El charme es un valor a la baja. Se alude al carisma, a la empatía, a la credibilidad o al rigor, pero las personas encantadoras parecen no tener cabida en un código relacional donde la audacia prima sobre la dulzura, o mejor dicho el cinismo ocupa el lugar de la comprensión. En cambio, cuánto reconforta el encanto: una luz en la mirada, un oído fino, un movimiento sinuoso y lento, y, sobre todo, una manera de estar en el mundo con los seis sentidos.

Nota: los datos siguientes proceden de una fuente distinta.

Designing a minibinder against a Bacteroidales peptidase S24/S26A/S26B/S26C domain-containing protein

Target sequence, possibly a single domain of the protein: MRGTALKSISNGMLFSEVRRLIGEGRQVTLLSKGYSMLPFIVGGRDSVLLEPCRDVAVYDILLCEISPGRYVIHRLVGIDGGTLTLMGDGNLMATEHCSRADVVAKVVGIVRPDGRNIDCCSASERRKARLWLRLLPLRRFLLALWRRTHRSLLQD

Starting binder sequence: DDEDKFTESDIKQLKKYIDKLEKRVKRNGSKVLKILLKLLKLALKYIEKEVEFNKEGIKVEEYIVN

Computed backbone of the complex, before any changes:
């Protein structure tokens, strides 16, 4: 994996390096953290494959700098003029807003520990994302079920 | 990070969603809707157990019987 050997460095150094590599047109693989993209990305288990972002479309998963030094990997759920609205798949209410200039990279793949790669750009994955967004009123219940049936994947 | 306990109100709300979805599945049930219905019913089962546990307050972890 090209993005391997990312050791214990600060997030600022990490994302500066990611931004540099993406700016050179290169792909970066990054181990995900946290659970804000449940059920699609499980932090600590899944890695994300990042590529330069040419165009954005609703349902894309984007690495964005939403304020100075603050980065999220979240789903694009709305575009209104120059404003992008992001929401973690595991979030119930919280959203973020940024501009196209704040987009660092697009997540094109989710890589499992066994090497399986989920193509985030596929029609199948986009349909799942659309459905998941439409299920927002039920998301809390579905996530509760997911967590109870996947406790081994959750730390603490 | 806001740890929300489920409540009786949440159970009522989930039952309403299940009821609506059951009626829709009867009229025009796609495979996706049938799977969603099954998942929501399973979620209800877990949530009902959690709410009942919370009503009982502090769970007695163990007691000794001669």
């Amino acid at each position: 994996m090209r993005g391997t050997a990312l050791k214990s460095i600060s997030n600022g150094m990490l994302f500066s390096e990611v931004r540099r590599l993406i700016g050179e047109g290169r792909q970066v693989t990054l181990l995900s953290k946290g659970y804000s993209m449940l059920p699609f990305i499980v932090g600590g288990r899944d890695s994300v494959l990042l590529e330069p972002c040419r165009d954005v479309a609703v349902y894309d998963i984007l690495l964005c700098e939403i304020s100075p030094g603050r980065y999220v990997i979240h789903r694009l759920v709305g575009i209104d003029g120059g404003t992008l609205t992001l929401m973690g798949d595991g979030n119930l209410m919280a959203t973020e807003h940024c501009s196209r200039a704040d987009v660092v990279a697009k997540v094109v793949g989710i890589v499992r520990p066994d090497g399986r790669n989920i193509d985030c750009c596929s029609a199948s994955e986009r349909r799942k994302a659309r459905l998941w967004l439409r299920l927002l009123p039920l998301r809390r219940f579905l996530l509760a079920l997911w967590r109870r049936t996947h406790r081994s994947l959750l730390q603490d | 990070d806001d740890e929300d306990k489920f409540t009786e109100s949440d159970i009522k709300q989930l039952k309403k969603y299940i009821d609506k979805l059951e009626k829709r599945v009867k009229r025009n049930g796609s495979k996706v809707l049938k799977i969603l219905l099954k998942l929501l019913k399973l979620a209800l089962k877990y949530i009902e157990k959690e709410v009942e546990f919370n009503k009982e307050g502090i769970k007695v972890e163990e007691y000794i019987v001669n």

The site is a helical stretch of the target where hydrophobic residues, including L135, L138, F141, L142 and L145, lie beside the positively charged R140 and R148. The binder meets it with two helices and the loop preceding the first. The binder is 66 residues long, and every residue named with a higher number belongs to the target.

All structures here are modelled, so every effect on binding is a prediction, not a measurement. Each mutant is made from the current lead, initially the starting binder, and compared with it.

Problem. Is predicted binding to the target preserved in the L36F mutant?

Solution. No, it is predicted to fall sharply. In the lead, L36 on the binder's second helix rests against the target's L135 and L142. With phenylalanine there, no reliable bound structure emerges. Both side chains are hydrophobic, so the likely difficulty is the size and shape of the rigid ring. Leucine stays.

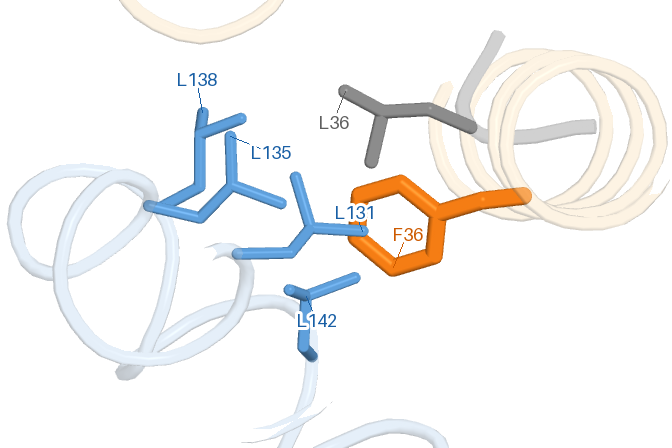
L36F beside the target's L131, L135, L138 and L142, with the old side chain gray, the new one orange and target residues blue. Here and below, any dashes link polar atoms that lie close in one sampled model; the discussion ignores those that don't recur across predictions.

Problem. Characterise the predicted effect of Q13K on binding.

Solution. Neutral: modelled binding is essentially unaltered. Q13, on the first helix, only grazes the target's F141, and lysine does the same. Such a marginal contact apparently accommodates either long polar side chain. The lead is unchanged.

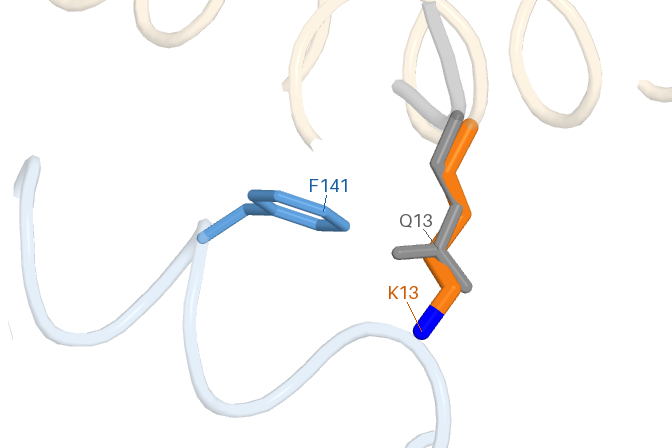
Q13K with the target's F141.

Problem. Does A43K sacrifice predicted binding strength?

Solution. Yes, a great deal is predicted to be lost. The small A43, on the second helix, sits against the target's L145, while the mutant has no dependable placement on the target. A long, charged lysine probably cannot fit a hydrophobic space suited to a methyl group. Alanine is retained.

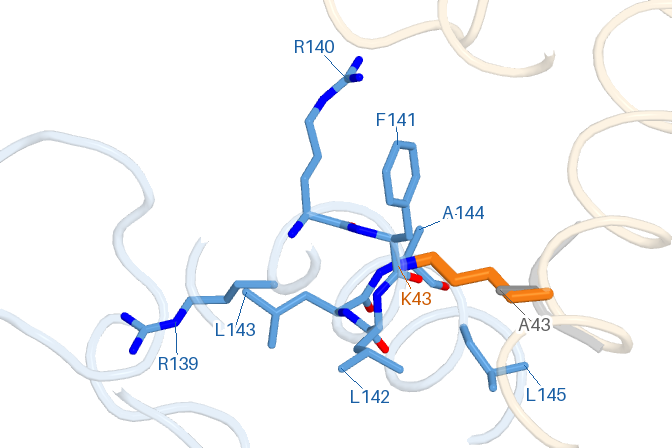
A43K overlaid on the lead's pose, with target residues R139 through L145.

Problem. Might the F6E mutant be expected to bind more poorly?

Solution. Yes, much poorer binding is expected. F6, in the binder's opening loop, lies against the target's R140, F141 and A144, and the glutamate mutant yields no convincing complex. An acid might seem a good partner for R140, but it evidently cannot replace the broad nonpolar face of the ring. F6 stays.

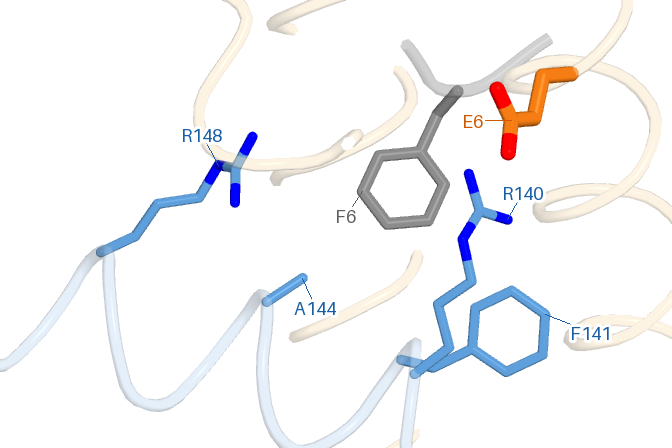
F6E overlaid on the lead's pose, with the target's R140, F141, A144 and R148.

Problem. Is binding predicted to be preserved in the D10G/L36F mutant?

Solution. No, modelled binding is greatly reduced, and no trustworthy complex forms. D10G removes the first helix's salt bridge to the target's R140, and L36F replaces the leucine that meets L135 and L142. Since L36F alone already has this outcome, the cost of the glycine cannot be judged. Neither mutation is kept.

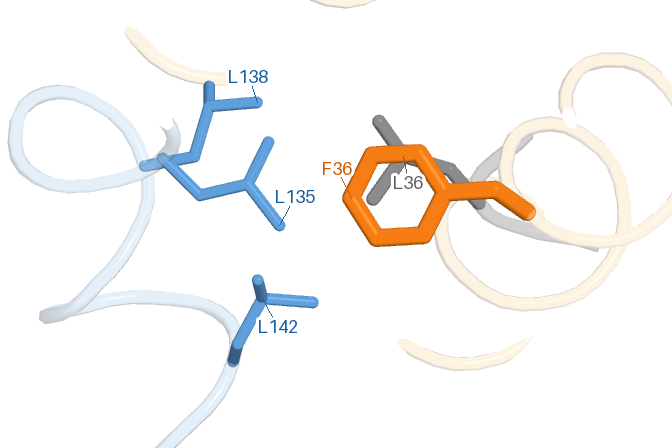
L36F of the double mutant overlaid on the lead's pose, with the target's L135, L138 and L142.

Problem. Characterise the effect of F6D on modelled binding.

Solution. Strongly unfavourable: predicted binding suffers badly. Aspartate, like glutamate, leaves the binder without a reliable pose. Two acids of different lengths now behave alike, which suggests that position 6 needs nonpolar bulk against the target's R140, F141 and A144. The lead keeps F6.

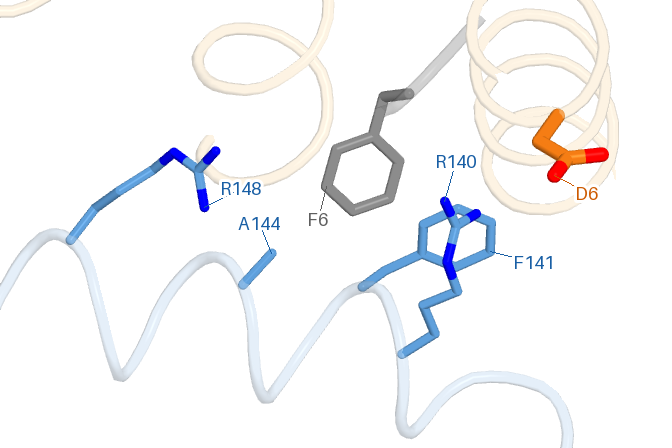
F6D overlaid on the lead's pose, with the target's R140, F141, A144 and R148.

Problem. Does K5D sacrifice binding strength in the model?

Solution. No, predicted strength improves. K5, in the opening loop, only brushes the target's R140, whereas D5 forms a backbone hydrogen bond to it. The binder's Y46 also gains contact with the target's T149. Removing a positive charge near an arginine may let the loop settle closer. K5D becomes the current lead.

Benjamin Schwarz, que publicó un certero ensayo sobre el auge y la caída de este don, argumentaba que “sólo los conscientes de sí mismos pueden tener encanto; está ligado a una sensibilidad que, en el mejor de los casos, se acerca a la sabiduría, o al menos a la mundanidad”.
El encanto es como un lugar del que no quieres irte, la película que te atrapa o la canción que regresa una y otra vez, no por pegadiza sino porque expande el ánimo. Es un microclima cálido el que ofrecen las personas encantadoras, las que abrazan mundos sutiles lejos de la sinceridad hiriente. Encantadores son los poemas de Leopardi, y los de Lucrecio, el poeta de la luna; los personajes de Henry James, como aquella Pandora grácil que encarna la nueva clase naciente en la América: las self-made women. También la sonrisa abierta de Louis Armstrong –su satchmo–, la levedad de Audrey Hepburn, y el regocijo con el que Nabokov se contemplaba en los espejos del palacio Montreux, hacía muecas y felicitaba a las limpiadoras por haberles sacado un brillo irreal. O nuestra Ariadna Gil, que se mueve igual que un pincel sobre las tablas pintando la escena de Jane Eyre.
Si hay algo de sofisticación en el encanto es precisamente su excepcionalidad. Porque nada tiene que ver con la etiqueta que se puso de moda entre hoteles y casas rurales “con encanto”, sinónimo de cursi y postizo. El encanto no entiende de empachos ni barroquismos, tampoco caduca. Es la conjunción de suavidad, atractivo y originalidad. Y lejos de imponer superioridad moral, se reconoce en todo lo humano aunque a menudo parezca un hechizo divino.